A good and correct posture keeps the bones and joints aligned and healthy, decreases pressure on the spine, prevents fatigue and strain or overuse of muscles, and holds off backache and muscular pain. Perfect posture can be achieved if you stand, sit, and walk with shoulders squared, chest upright, tummy tucked in and back straight.
A hunched back, slouching shoulders, a slack spine and chest pulled inwards are culprits for a bad posture.
A good posture depends mainly on a strong lower back. To strengthen your lower back, you must work on the TA muscles (transversus abdominus muscles). They are a group of muscles located on either side of your lower back, starting at your navel, and ending on either side of your lower back.
Weak TA muscles lead to slouching, drooping of shoulders, and recurring pain in the lower back, which can pull your entire body down.
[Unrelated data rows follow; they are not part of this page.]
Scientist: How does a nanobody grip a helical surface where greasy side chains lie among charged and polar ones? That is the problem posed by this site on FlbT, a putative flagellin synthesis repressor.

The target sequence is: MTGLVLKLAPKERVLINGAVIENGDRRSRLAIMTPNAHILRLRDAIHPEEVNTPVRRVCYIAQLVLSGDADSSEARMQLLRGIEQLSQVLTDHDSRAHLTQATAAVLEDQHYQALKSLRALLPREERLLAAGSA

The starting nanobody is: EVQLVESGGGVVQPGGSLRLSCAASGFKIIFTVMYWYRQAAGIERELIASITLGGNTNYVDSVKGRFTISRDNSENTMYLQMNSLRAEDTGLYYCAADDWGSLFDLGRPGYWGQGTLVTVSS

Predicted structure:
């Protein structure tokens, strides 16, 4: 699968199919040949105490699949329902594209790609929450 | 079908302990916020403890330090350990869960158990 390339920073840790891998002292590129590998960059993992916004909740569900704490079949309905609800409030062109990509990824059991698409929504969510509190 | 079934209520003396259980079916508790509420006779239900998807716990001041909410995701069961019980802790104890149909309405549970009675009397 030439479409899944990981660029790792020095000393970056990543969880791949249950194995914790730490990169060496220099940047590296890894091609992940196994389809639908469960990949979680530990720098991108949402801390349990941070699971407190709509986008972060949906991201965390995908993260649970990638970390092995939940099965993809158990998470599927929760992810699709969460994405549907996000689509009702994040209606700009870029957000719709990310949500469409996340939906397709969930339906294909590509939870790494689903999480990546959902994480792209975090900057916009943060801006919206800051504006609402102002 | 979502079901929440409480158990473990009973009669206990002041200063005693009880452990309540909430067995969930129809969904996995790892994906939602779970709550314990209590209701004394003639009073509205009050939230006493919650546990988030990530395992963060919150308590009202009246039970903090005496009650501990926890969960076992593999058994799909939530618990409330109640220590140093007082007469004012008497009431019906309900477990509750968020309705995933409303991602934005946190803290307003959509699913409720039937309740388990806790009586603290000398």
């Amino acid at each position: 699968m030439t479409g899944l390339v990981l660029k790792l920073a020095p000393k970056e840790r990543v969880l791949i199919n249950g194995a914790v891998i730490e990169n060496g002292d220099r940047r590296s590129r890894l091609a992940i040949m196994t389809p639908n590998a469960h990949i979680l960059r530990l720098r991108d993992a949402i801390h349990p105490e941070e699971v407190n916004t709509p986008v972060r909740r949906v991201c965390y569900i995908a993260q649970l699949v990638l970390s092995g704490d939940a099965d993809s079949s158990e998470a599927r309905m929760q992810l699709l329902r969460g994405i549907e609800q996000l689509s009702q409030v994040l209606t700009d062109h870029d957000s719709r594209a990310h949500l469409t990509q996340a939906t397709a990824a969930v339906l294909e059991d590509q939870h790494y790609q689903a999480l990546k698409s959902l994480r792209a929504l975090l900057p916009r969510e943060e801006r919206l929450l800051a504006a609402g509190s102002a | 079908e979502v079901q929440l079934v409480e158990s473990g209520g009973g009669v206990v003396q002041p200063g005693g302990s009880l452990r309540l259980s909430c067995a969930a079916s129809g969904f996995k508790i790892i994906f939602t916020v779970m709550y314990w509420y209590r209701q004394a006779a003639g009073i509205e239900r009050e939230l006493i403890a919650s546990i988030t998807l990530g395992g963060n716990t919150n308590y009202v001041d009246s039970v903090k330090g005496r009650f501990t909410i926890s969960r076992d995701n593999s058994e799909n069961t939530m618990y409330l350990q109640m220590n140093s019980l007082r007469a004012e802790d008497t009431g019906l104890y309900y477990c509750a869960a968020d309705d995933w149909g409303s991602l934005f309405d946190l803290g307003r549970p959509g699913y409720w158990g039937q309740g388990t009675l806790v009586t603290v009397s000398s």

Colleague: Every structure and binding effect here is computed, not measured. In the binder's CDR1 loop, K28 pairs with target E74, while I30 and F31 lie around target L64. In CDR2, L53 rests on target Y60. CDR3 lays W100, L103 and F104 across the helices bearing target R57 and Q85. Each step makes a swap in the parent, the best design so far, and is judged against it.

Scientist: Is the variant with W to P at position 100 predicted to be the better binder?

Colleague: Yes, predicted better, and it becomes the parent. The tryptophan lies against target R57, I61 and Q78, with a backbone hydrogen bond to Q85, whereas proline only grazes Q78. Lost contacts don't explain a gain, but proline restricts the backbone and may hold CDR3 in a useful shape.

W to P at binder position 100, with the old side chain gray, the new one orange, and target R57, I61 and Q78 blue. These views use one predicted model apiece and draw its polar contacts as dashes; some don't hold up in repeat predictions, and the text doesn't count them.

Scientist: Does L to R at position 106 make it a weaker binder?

The strain from sitting or standing for long hours without any breaks in between, and incorrect ways of sitting at the desk or behind the wheel while driving, can also lead to a weak lower back.
Solution: Basic exercises like surya namaskar, good mornings, opposite hand and leg raisers while lying on the floor, both hand-leg raisers and pelvic raisers, performed regularly will help strengthen your back leading to posture correction and good posture.
Since most major muscle groups in the body are interlinked, your next focus should be to strengthen your Glutes. Weak glutes means a weak back.
Solution: To work on your glutes, follow a basic regime of exercises like cat stretches and leg raisers.
Consult your doctor or trainer and discuss your medical history before trying these exercises. People with lower back injuries must not attempt these exercises without supervision.